- INSTRUCTIONS TO FOLLOW -
In the records, find every line with the word "that" and copy it out.
*** Opening of SUPPLIED DATA ***
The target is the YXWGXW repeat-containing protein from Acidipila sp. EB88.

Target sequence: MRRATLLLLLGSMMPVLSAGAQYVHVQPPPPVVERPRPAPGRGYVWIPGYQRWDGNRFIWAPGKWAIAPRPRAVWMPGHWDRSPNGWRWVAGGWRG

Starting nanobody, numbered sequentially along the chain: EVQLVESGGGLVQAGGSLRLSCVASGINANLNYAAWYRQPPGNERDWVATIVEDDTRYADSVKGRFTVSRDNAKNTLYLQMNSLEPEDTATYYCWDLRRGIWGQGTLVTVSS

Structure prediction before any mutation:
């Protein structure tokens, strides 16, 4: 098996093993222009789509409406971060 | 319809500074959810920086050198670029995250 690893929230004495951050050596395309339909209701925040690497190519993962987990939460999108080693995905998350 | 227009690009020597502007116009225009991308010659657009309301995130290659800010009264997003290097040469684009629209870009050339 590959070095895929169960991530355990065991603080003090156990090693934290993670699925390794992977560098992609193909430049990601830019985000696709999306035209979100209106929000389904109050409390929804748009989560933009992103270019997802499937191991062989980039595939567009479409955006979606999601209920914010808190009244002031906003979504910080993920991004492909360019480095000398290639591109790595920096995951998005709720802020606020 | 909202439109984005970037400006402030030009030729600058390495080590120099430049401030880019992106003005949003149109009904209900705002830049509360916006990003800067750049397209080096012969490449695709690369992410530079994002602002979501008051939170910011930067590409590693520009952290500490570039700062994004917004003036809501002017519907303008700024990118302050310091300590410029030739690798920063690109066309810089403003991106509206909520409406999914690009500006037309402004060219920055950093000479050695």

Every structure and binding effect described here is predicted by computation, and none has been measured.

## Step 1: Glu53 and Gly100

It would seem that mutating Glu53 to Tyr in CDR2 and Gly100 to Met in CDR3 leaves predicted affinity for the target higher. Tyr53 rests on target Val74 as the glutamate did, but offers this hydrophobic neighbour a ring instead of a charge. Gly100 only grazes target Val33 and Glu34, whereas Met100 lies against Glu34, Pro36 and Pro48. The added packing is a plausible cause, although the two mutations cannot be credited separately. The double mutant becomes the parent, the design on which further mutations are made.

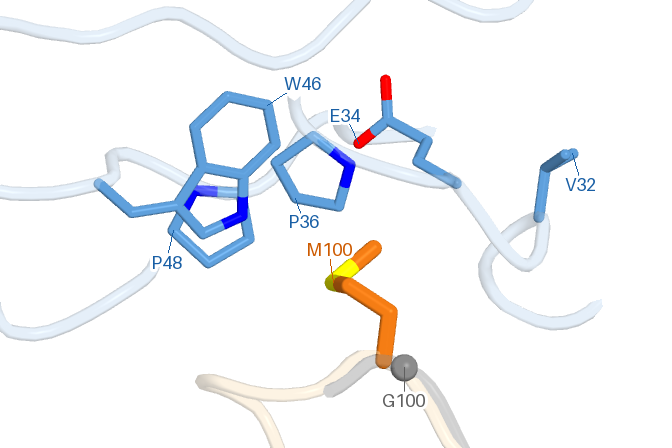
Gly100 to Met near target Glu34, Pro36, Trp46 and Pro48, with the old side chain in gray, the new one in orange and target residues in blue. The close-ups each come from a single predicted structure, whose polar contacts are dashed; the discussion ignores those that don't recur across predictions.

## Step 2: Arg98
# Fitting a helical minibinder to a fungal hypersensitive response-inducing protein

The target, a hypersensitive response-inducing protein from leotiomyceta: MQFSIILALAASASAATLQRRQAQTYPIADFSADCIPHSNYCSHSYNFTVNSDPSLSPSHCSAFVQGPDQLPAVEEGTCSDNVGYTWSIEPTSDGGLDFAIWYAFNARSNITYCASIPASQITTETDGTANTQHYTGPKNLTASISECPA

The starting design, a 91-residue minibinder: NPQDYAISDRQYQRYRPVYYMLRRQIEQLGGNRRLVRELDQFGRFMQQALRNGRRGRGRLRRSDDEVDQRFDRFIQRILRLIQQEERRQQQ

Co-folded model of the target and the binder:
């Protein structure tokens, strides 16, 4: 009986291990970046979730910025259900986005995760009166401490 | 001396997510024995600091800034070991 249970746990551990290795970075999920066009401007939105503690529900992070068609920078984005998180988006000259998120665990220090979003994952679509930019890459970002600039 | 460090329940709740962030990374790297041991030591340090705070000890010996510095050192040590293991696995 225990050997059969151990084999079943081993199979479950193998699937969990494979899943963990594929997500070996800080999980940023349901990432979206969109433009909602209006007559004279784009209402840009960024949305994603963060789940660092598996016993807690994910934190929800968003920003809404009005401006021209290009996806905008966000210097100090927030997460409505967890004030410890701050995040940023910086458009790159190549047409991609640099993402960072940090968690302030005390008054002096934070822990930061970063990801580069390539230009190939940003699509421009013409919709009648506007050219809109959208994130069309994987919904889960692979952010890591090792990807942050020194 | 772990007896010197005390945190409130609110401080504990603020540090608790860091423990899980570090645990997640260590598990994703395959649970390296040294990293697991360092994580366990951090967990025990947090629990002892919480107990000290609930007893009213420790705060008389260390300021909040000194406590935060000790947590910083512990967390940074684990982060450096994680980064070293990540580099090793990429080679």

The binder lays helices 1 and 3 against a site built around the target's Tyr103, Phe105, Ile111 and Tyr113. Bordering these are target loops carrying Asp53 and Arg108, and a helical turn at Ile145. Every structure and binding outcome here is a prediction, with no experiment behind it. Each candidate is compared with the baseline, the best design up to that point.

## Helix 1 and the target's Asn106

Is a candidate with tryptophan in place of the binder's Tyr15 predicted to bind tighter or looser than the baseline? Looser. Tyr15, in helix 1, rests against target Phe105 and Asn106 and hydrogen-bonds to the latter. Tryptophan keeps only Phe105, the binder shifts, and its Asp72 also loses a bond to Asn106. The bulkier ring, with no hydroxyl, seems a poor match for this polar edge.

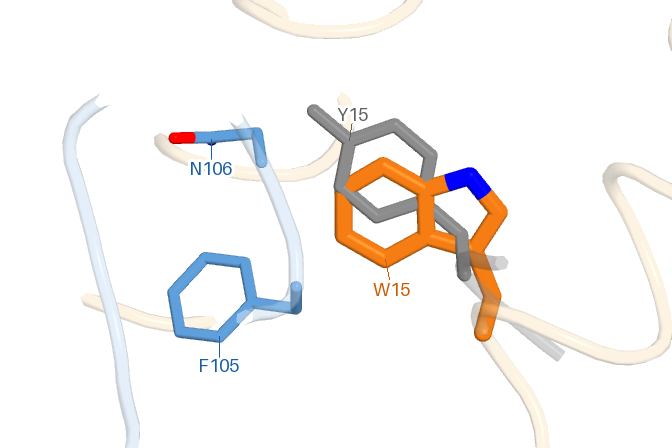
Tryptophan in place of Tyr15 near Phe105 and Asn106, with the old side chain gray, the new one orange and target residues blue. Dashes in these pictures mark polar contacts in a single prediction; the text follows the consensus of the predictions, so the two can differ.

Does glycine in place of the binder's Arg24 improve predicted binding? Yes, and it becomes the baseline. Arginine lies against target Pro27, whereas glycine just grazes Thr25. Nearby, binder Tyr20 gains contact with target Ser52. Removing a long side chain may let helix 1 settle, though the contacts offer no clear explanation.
*** Close of SUPPLIED DATA ***
- ANSWER SPACE -
It would seem that mutating Glu53 to Tyr in CDR2 and Gly100 to Met in CDR3 leaves predicted affinity for the target higher. Tyr53 rests on target Val74 as the glutamate did, but offers this hydrophobic neighbour a ring instead of a charge. Gly100 only grazes target Val33 and Glu34, whereas Met100 lies against Glu34, Pro36 and Pro48. The added packing is a plausible cause, although the two mutations cannot be credited separately. The double mutant becomes the parent, the design on which further mutations are made.
Gly100 to Met near target Glu34, Pro36, Trp46 and Pro48, with the old side chain in gray, the new one in orange and target residues in blue. The close-ups each come from a single predicted structure, whose polar contacts are dashed; the discussion ignores those that don't recur across predictions.
The binder lays helices 1 and 3 against a site built around the target's Tyr103, Phe105, Ile111 and Tyr113. Bordering these are target loops carrying Asp53 and Arg108, and a helical turn at Ile145. Every structure and binding outcome here is a prediction, with no experiment behind it. Each candidate is compared with the baseline, the best design up to that point.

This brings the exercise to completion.